The university’s established Genio Worldwide Innovation Summit – an event where leading students from around the world pitch solutions to major business challenges to CEOs of global hotel groups – has now evolved to become the Sustainable Hospitality Challenge. The recurring theme of sustainability has garnered this change and will see the Hotelschool The Hague, alongside other leading hospitality universities and technical institutions, accelerate the pace at which sustainability innovations are embraced by the industry.
Themes addressed at recent challenges include reducing the ‘food-print’ of new hotels by embracing green roofs in design so produce for hotel kitchens can be grown as part of the building, architectural solutions that see less than 50 per cent less air conditioning cooling required, new food and beverage concepts to reduce food waste and more. Importantly, the challenges look at everything from hotel construction to the operational side to deliver commercially viable answers.
ANSWERING INDUSTRY CHALLENGES: DEFINING THE FORCES AFFECTING GROWTH AND CHANGE IN THE HOSPITALITY INDUSTRY
For von Stieglitz, the most exciting element is the collaboration between education institutes and industry to empower change. She says, “With these challenges we are seeing the knowledge that we gain increase year on year. By partnering with commercial organisations, and having travel and hospitality CEOs as part of these events, we are distributing impactful information to the industry. Business leaders set the challenges to our students, and so we are meeting real commercial needs with successful sustainable concepts. These contributions are helping the industry evolve.”

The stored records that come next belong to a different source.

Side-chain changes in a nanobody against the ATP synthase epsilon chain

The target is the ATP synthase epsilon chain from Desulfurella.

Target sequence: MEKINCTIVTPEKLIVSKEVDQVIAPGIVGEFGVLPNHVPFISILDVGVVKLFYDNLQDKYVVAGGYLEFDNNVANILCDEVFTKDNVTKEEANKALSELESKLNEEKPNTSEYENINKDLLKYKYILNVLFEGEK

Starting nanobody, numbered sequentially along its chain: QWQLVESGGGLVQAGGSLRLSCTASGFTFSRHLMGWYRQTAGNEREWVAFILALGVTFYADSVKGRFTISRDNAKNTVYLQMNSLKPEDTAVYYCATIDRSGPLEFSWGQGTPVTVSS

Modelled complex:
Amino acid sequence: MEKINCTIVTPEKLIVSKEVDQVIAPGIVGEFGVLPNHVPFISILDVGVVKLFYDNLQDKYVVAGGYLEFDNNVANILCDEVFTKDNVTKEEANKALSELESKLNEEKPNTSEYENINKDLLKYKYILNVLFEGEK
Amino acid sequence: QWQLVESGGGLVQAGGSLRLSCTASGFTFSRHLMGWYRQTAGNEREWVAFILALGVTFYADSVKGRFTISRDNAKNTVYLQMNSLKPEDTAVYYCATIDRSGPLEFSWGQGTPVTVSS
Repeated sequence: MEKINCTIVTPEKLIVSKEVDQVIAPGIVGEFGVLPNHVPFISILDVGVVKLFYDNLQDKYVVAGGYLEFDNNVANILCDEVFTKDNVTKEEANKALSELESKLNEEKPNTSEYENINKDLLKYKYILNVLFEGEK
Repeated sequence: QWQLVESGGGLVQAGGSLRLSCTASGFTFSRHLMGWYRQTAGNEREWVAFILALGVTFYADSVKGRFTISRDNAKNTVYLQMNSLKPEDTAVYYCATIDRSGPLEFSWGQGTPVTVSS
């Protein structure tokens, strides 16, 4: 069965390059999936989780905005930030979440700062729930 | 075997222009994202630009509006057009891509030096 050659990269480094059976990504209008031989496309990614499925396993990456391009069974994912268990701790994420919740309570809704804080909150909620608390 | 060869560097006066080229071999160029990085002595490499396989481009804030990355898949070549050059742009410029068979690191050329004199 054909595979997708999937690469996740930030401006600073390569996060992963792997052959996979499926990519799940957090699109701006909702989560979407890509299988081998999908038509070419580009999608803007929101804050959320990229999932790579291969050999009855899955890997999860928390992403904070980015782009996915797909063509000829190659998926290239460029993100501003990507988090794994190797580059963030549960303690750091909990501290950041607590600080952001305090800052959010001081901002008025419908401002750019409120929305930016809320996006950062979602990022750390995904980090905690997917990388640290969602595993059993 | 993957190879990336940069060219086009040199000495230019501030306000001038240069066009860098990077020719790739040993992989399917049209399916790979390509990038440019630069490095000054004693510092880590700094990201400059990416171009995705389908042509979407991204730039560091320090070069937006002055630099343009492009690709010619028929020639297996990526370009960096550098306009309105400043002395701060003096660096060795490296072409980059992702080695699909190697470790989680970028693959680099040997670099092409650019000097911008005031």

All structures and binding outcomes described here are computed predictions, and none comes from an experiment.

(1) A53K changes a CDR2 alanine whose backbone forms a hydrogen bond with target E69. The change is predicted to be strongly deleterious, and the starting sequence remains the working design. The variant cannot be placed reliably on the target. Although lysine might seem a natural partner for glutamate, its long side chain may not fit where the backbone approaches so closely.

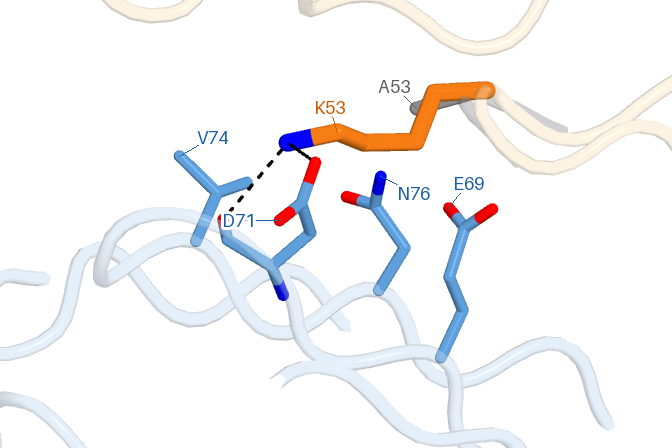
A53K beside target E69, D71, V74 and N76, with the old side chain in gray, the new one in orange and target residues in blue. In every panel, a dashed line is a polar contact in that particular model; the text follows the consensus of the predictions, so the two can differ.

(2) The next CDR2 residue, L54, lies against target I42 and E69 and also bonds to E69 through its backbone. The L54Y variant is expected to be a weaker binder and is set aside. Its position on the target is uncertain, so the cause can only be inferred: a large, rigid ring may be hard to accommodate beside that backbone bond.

Answering the industry’s challenges has been a focus area for the university during the pandemic. Thesis work has shifted from practical to theoretical, with students’ research work heavily concentrated on the pandemic and its long term impact. While students may not have been able to experience as many placements, they have worked alongside industry leaders to support the sector in adapting to fundamental change. “We’ve been able to deliver more consultancy projects than ever before,” outlines von Stieglitz. “Our students are making a meaningful contribution to how the hospitality industry responds and plans ahead in these times of crisis. Our adaptability has allowed the hotel school to play a key role in innovating and coming up with new ideas that will set a course for the future success of the industry.”
Always passionate about how Hotelschool The Hague brings together supporting industry challenges with enhancing education, von Stieglitz is proud of the flexibility and adaptability of the university. “From the bigger picture of remaining relevant to both industry and education, to more practical day-to-day operations, we are a beautiful example of how to be more relevant if we always look to contribute more,” she explains. Just one area in which the university is delivering this is a pilot around regular testing of students so that dormitories can function as normal. The applications of the results from this pilot will help set out the pathway for how hospitality can re-open safely in a world where we have to learn to live with Covid-19 for the long term.
The Covid-crisis has allowed the university more time and resource to shine a light on industry challenges that need addressing, and also provided circumstances where significant reappraisals and reapproaches are possible for the businesses they are supporting. It is these ‘beautiful examples’ of contact moments between industry and education that are shaping positive changes in travel and hospitality.